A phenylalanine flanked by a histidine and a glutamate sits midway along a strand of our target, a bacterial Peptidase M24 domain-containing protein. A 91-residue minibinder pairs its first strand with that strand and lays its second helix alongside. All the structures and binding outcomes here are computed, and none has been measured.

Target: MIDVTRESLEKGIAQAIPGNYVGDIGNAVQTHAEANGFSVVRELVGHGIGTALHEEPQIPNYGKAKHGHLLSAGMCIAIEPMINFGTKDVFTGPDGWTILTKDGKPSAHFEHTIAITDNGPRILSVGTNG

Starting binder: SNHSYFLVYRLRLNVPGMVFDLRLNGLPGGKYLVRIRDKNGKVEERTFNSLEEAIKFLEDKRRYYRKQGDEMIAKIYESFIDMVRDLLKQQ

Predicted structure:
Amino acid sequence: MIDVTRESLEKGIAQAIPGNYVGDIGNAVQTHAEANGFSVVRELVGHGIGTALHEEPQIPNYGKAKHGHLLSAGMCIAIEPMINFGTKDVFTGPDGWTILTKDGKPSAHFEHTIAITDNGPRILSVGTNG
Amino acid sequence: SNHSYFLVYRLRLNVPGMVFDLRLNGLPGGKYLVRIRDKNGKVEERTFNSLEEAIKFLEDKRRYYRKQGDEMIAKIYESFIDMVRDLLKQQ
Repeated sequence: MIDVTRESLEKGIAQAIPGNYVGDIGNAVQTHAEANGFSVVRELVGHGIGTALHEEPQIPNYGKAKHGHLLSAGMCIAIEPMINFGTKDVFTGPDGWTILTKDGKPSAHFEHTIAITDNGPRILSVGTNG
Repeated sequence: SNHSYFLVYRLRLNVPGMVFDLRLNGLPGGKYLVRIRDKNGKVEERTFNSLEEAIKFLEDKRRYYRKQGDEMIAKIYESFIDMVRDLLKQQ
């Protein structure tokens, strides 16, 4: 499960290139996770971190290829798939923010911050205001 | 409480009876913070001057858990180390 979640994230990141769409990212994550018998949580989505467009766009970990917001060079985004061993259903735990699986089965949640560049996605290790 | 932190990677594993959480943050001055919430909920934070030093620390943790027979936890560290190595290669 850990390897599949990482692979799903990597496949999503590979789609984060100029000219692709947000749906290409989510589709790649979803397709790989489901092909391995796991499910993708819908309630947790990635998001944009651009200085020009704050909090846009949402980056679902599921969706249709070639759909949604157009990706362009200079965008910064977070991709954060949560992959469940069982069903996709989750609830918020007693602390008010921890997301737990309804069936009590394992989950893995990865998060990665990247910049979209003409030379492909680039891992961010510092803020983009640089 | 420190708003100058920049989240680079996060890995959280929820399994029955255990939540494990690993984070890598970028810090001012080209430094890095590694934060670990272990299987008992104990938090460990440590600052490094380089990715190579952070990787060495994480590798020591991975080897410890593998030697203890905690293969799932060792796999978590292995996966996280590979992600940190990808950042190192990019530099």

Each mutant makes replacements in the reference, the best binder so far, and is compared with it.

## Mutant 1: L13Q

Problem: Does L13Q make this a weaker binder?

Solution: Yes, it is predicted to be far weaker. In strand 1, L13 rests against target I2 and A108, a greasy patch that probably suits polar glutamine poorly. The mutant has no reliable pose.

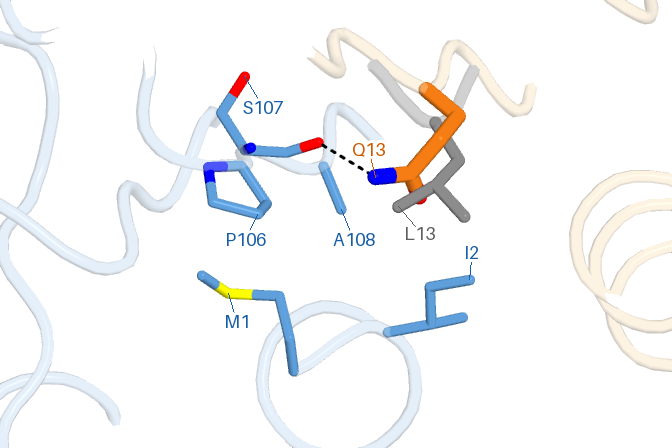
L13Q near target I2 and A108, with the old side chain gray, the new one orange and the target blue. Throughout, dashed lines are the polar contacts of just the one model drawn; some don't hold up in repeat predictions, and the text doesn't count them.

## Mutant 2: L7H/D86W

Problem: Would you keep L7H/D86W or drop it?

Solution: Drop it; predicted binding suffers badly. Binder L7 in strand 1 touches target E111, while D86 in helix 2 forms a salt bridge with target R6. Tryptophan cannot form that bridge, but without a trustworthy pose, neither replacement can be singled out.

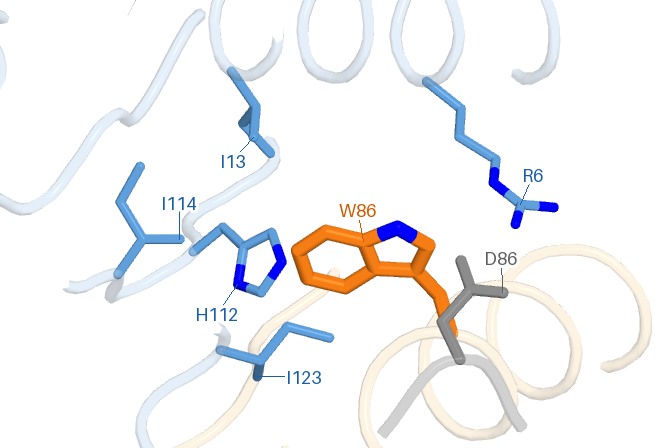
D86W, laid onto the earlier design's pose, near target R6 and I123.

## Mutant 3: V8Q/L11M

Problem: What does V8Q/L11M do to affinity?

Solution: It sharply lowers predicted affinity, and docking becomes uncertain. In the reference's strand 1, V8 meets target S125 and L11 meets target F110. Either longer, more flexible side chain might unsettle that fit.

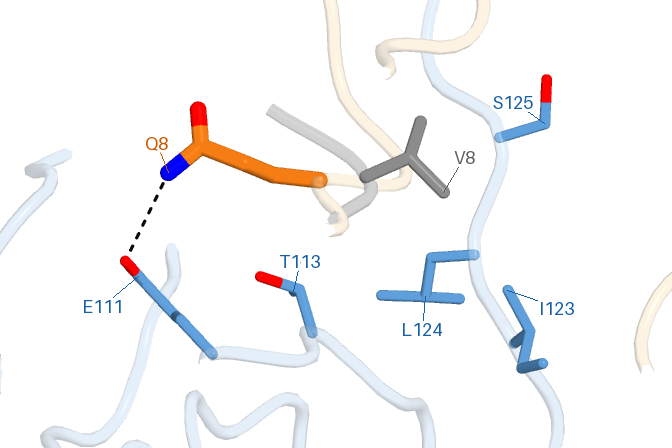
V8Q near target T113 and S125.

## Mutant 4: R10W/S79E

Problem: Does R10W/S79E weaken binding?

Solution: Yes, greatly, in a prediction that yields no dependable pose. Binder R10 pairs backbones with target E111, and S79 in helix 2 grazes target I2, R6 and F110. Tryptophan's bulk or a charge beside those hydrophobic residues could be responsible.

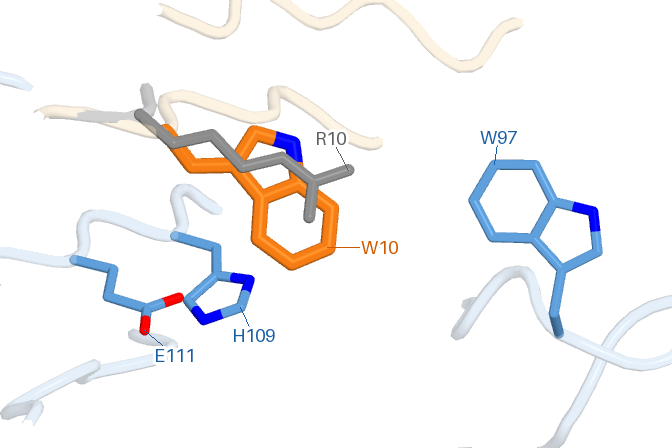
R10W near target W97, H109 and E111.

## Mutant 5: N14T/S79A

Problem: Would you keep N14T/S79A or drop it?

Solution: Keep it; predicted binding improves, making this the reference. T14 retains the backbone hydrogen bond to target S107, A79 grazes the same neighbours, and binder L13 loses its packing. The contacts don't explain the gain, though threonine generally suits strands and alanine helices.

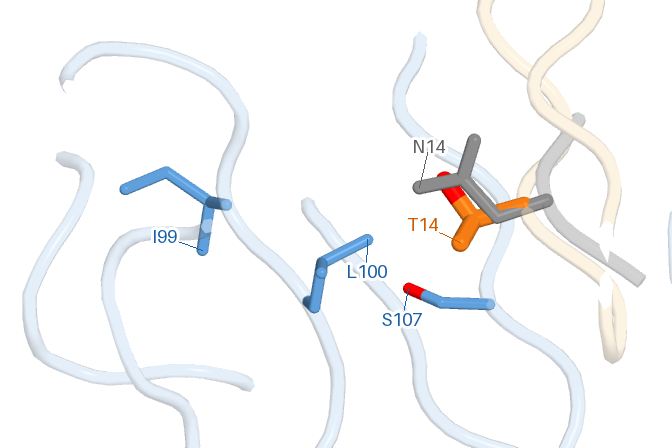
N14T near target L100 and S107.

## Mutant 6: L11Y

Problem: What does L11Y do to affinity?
━━━━
Required action: Copy the records exactly, minus any pictures.

Response to the task:
A phenylalanine flanked by a histidine and a glutamate sits midway along a strand of our target, a bacterial Peptidase M24 domain-containing protein. A 91-residue minibinder pairs its first strand with that strand and lays its second helix alongside. All the structures and binding outcomes here are computed, and none has been measured.

Target: MIDVTRESLEKGIAQAIPGNYVGDIGNAVQTHAEANGFSVVRELVGHGIGTALHEEPQIPNYGKAKHGHLLSAGMCIAIEPMINFGTKDVFTGPDGWTILTKDGKPSAHFEHTIAITDNGPRILSVGTNG

Starting binder: SNHSYFLVYRLRLNVPGMVFDLRLNGLPGGKYLVRIRDKNGKVEERTFNSLEEAIKFLEDKRRYYRKQGDEMIAKIYESFIDMVRDLLKQQ

Predicted structure:
Amino acid sequence: MIDVTRESLEKGIAQAIPGNYVGDIGNAVQTHAEANGFSVVRELVGHGIGTALHEEPQIPNYGKAKHGHLLSAGMCIAIEPMINFGTKDVFTGPDGWTILTKDGKPSAHFEHTIAITDNGPRILSVGTNG
Amino acid sequence: SNHSYFLVYRLRLNVPGMVFDLRLNGLPGGKYLVRIRDKNGKVEERTFNSLEEAIKFLEDKRRYYRKQGDEMIAKIYESFIDMVRDLLKQQ
Repeated sequence: MIDVTRESLEKGIAQAIPGNYVGDIGNAVQTHAEANGFSVVRELVGHGIGTALHEEPQIPNYGKAKHGHLLSAGMCIAIEPMINFGTKDVFTGPDGWTILTKDGKPSAHFEHTIAITDNGPRILSVGTNG
Repeated sequence: SNHSYFLVYRLRLNVPGMVFDLRLNGLPGGKYLVRIRDKNGKVEERTFNSLEEAIKFLEDKRRYYRKQGDEMIAKIYESFIDMVRDLLKQQ
């Protein structure tokens, strides 16, 4: 499960290139996770971190290829798939923010911050205001 | 409480009876913070001057858990180390 979640994230990141769409990212994550018998949580989505467009766009970990917001060079985004061993259903735990699986089965949640560049996605290790 | 932190990677594993959480943050001055919430909920934070030093620390943790027979936890560290190595290669 850990390897599949990482692979799903990597496949999503590979789609984060100029000219692709947000749906290409989510589709790649979803397709790989489901092909391995796991499910993708819908309630947790990635998001944009651009200085020009704050909090846009949402980056679902599921969706249709070639759909949604157009990706362009200079965008910064977070991709954060949560992959469940069982069903996709989750609830918020007693602390008010921890997301737990309804069936009590394992989950893995990865998060990665990247910049979209003409030379492909680039891992961010510092803020983009640089 | 420190708003100058920049989240680079996060890995959280929820399994029955255990939540494990690993984070890598970028810090001012080209430094890095590694934060670990272990299987008992104990938090460990440590600052490094380089990715190579952070990787060495994480590798020591991975080897410890593998030697203890905690293969799932060792796999978590292995996966996280590979992600940190990808950042190192990019530099």

Each mutant makes replacements in the reference, the best binder so far, and is compared with it.

## Mutant 1: L13Q

Problem: Does L13Q make this a weaker binder?

Solution: Yes, it is predicted to be far weaker. In strand 1, L13 rests against target I2 and A108, a greasy patch that probably suits polar glutamine poorly. The mutant has no reliable pose.

L13Q near target I2 and A108, with the old side chain gray, the new one orange and the target blue. Throughout, dashed lines are the polar contacts of just the one model drawn; some don't hold up in repeat predictions, and the text doesn't count them.

## Mutant 2: L7H/D86W

Problem: Would you keep L7H/D86W or drop it?

Solution: Drop it; predicted binding suffers badly. Binder L7 in strand 1 touches target E111, while D86 in helix 2 forms a salt bridge with target R6. Tryptophan cannot form that bridge, but without a trustworthy pose, neither replacement can be singled out.

D86W, laid onto the earlier design's pose, near target R6 and I123.

## Mutant 3: V8Q/L11M

Problem: What does V8Q/L11M do to affinity?

Solution: It sharply lowers predicted affinity, and docking becomes uncertain. In the reference's strand 1, V8 meets target S125 and L11 meets target F110. Either longer, more flexible side chain might unsettle that fit.

V8Q near target T113 and S125.

## Mutant 4: R10W/S79E

Problem: Does R10W/S79E weaken binding?

Solution: Yes, greatly, in a prediction that yields no dependable pose. Binder R10 pairs backbones with target E111, and S79 in helix 2 grazes target I2, R6 and F110. Tryptophan's bulk or a charge beside those hydrophobic residues could be responsible.

R10W near target W97, H109 and E111.

## Mutant 5: N14T/S79A

Problem: Would you keep N14T/S79A or drop it?

Solution: Keep it; predicted binding improves, making this the reference. T14 retains the backbone hydrogen bond to target S107, A79 grazes the same neighbours, and binder L13 loses its packing. The contacts don't explain the gain, though threonine generally suits strands and alanine helices.

N14T near target L100 and S107.

## Mutant 6: L11Y

Problem: What does L11Y do to affinity?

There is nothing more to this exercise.